It is not true that in the province of Pade, trees can talk. Most of the trees in Pade are no different from any of the other trees in the region. The phrase, “just like a Padean tree,” which has spread to most provinces of the empire and is commonly used when a person expresses strong disapproval of an act of aggression, arises from the reputation of the trees in the municipal park in the main Padean city of Higda.

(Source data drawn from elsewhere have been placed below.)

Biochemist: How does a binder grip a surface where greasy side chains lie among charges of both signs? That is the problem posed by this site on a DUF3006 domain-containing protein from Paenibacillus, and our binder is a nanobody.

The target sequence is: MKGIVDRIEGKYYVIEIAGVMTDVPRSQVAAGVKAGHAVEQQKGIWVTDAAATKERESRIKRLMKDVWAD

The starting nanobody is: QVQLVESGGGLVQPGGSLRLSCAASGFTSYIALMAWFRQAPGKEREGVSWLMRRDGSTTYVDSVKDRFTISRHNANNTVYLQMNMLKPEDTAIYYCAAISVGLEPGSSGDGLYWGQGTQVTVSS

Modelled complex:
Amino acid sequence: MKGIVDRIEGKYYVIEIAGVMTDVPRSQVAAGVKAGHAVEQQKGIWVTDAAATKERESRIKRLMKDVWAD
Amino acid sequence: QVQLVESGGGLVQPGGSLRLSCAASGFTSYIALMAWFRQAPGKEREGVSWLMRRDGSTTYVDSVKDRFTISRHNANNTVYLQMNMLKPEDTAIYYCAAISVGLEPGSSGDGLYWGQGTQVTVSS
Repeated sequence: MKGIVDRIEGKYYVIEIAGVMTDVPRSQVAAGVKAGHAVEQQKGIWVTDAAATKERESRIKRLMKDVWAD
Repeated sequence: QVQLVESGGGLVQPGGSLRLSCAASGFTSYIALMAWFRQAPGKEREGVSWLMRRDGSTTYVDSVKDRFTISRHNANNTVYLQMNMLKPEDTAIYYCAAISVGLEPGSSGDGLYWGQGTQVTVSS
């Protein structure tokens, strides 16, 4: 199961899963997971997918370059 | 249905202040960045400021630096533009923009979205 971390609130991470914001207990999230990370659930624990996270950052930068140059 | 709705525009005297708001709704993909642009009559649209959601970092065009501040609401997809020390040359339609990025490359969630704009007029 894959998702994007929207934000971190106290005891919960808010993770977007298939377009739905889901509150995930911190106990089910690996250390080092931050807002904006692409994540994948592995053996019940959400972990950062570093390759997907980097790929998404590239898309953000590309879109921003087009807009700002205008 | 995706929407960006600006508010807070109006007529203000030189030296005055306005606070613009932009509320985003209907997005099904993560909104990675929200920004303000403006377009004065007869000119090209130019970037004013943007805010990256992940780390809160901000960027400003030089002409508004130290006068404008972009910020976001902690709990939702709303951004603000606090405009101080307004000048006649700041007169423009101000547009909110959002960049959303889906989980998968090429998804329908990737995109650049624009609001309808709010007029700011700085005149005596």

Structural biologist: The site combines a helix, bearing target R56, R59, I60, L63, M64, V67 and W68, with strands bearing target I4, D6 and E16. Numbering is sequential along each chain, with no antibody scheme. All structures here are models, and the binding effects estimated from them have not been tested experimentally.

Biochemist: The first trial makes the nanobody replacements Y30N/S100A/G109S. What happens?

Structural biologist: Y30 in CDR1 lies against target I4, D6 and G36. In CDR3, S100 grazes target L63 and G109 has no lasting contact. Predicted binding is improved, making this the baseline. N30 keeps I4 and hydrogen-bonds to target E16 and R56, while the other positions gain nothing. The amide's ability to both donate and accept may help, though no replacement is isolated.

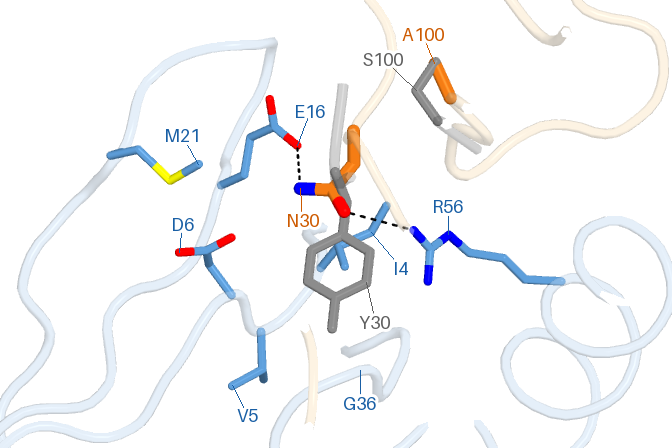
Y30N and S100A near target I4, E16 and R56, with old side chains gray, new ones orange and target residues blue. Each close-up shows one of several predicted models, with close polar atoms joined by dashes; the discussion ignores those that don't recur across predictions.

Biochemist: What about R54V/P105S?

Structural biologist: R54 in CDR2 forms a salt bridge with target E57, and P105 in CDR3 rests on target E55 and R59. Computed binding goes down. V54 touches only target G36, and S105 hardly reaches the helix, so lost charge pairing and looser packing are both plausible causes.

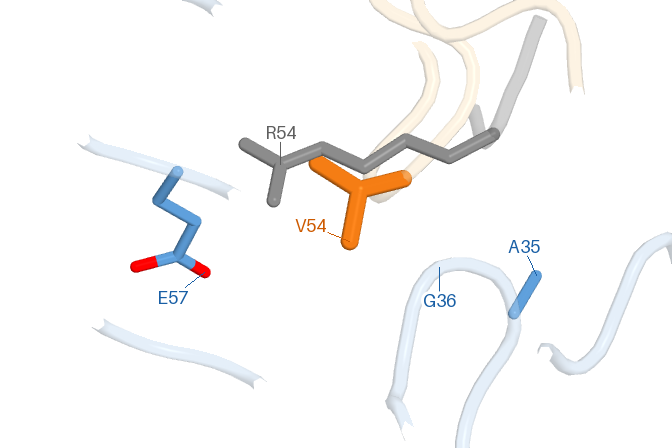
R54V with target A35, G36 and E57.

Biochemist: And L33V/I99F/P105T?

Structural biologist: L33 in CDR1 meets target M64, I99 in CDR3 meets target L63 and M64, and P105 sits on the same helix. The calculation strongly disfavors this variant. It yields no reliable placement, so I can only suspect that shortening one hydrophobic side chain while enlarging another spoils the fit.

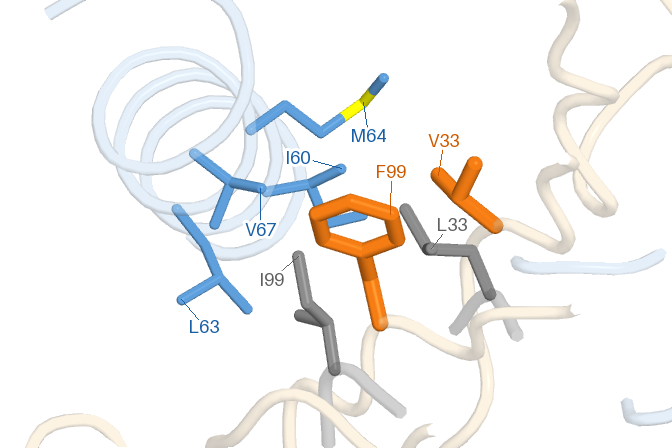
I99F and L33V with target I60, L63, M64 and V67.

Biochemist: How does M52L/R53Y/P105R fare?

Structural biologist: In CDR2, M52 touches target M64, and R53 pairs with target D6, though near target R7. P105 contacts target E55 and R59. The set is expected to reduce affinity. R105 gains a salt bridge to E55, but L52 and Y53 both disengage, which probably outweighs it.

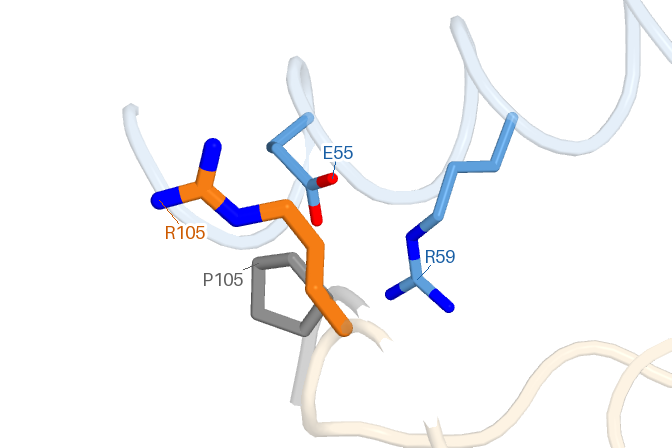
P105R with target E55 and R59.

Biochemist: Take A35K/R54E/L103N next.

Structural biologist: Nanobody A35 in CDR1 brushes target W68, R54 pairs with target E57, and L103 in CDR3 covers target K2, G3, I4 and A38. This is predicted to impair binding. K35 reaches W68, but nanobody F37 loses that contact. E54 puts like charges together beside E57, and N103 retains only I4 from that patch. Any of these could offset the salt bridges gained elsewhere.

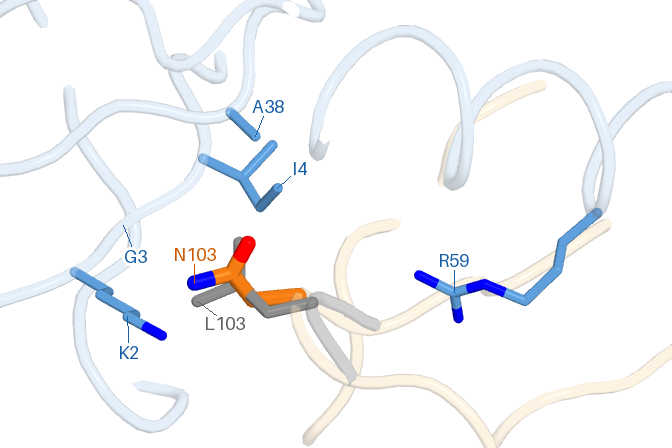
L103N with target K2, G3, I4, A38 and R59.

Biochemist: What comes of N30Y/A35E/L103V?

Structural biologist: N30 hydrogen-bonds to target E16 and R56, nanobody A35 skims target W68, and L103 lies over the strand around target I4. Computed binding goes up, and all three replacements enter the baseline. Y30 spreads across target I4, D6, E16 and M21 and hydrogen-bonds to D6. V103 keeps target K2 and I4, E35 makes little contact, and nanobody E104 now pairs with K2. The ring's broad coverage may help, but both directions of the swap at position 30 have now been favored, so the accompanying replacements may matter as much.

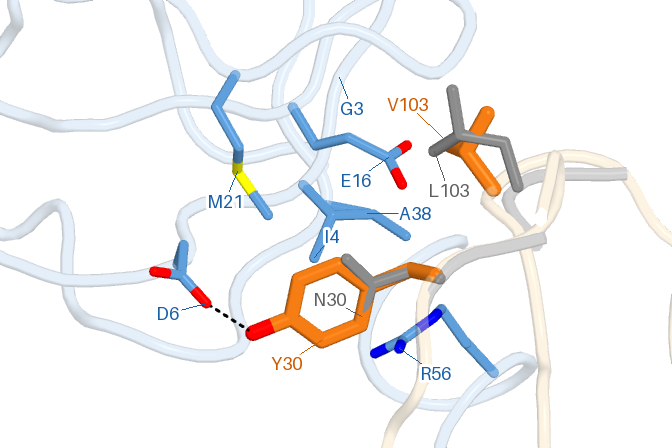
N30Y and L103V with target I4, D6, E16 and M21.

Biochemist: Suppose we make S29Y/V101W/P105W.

There is general agreement among historians that the trees there grew from seeds brought by the chirping lizards (the debate over the origin of the chirping lizards and the connection postulated by mediums and seers between these lizards and the already-catalogued inhabitants of the afterworld is a contentious one and lies outside the scope of this work), deposited in the soil, it would seem, via their feces. The citizens of Higda have adopted a jocular attitude among themselves concerning this likelihood. “The trees of peace came out of shit,” they say. This, however, must be considered in-group speech, and a visitor or tourist would be well-advised not to mention it, for fear of causing offense.

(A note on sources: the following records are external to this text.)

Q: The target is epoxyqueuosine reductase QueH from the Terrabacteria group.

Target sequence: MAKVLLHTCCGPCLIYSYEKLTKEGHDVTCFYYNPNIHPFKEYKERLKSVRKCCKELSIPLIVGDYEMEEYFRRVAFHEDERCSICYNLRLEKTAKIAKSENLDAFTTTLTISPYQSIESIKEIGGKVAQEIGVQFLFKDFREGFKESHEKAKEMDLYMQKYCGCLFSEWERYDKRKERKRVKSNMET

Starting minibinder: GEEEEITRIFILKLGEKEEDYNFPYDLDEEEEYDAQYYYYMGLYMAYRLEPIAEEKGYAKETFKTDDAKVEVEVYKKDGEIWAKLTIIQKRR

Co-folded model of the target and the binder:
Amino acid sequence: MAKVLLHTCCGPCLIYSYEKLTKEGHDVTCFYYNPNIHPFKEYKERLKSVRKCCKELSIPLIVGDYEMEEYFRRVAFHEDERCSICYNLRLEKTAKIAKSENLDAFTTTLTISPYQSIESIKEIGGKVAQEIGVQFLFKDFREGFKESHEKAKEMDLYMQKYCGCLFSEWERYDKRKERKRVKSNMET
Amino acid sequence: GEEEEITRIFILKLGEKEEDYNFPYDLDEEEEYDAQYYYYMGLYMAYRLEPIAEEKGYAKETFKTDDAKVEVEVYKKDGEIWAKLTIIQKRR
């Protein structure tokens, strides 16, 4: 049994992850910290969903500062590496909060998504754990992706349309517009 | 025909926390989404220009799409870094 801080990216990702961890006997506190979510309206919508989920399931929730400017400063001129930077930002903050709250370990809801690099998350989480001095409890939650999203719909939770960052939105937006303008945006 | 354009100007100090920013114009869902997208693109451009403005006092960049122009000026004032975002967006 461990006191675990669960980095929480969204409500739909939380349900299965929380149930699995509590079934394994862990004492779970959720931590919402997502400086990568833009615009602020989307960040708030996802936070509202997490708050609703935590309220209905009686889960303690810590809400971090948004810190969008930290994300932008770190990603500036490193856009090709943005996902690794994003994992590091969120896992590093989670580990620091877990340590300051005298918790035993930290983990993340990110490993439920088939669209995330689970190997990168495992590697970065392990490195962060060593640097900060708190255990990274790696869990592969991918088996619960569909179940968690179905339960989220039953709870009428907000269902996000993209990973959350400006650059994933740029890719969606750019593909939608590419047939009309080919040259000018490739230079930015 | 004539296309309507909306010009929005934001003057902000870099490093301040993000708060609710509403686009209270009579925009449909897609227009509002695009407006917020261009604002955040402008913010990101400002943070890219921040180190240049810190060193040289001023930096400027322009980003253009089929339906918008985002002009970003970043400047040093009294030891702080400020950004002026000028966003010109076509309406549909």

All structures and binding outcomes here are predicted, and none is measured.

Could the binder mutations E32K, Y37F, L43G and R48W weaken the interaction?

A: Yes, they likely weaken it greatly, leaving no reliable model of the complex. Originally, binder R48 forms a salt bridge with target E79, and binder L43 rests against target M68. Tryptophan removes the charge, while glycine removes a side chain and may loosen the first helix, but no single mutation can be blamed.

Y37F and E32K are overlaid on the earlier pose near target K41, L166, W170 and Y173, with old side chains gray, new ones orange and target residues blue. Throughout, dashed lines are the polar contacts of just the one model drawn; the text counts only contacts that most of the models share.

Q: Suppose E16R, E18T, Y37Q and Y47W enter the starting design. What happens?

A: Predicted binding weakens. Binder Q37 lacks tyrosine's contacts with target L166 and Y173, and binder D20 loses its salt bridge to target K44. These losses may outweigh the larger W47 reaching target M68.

The trees of peace (or the peaceful trees, in some renderings) display considerable motility, shaking their branches and rustling their leaves when displeased, but accounts of the peaceful trees pulling their roots from the ground to chase down, surround, and chastise malefactors are merely fanciful tales. Their voluntary movements are limited to the waving of their limbs and the occasional deliberate dropping of a twig.

An individual is considered to be greatly favored if a tree of peace bestows a twig upon him or her. Such gifts are highly prized, and passed down in families as priceless heirlooms. They cannot be bought; the twigs on sale in souvenir shops or open-air markets are certain to be, at best, naturally fallen twigs gathered stealthily from the park. It is more likely that the unwary tourist will be sold a twig snapped off one of the many trees (none of which are peaceful trees) lining the major boulevards of the city.

It is true that no violence occurs within the precincts of the municipal park in Higda. The trees react even to voices raised in anger. It is interesting to note that the trees do not rustle their leaves nor sway their branches at the sounds of jubilation, merriment, or excitement, however loud. It is the prospect of enmity that rouses them and which they suppress. The people of Higda obey the trees.

Why this should be so continues to be a matter provoking curiosity and speculation. The trees are not considered by any of the sects of Pade to be direct conduits to the afterworld. Neither can they, as has been established, physically intervene to prevent or halt an act of violence. The only ability they have is to display their disapproval. When greatly upset, they have been known to knock their branches together, producing a thunderous clatter. One might think that rustlings, wavings, and clatterings would scarcely evoke hesitation in an individual intent on causing bodily harm or emotional pain to another, but the people of Higda say, “We listen to the trees because the trees are generous. If they are happy, they fill us.”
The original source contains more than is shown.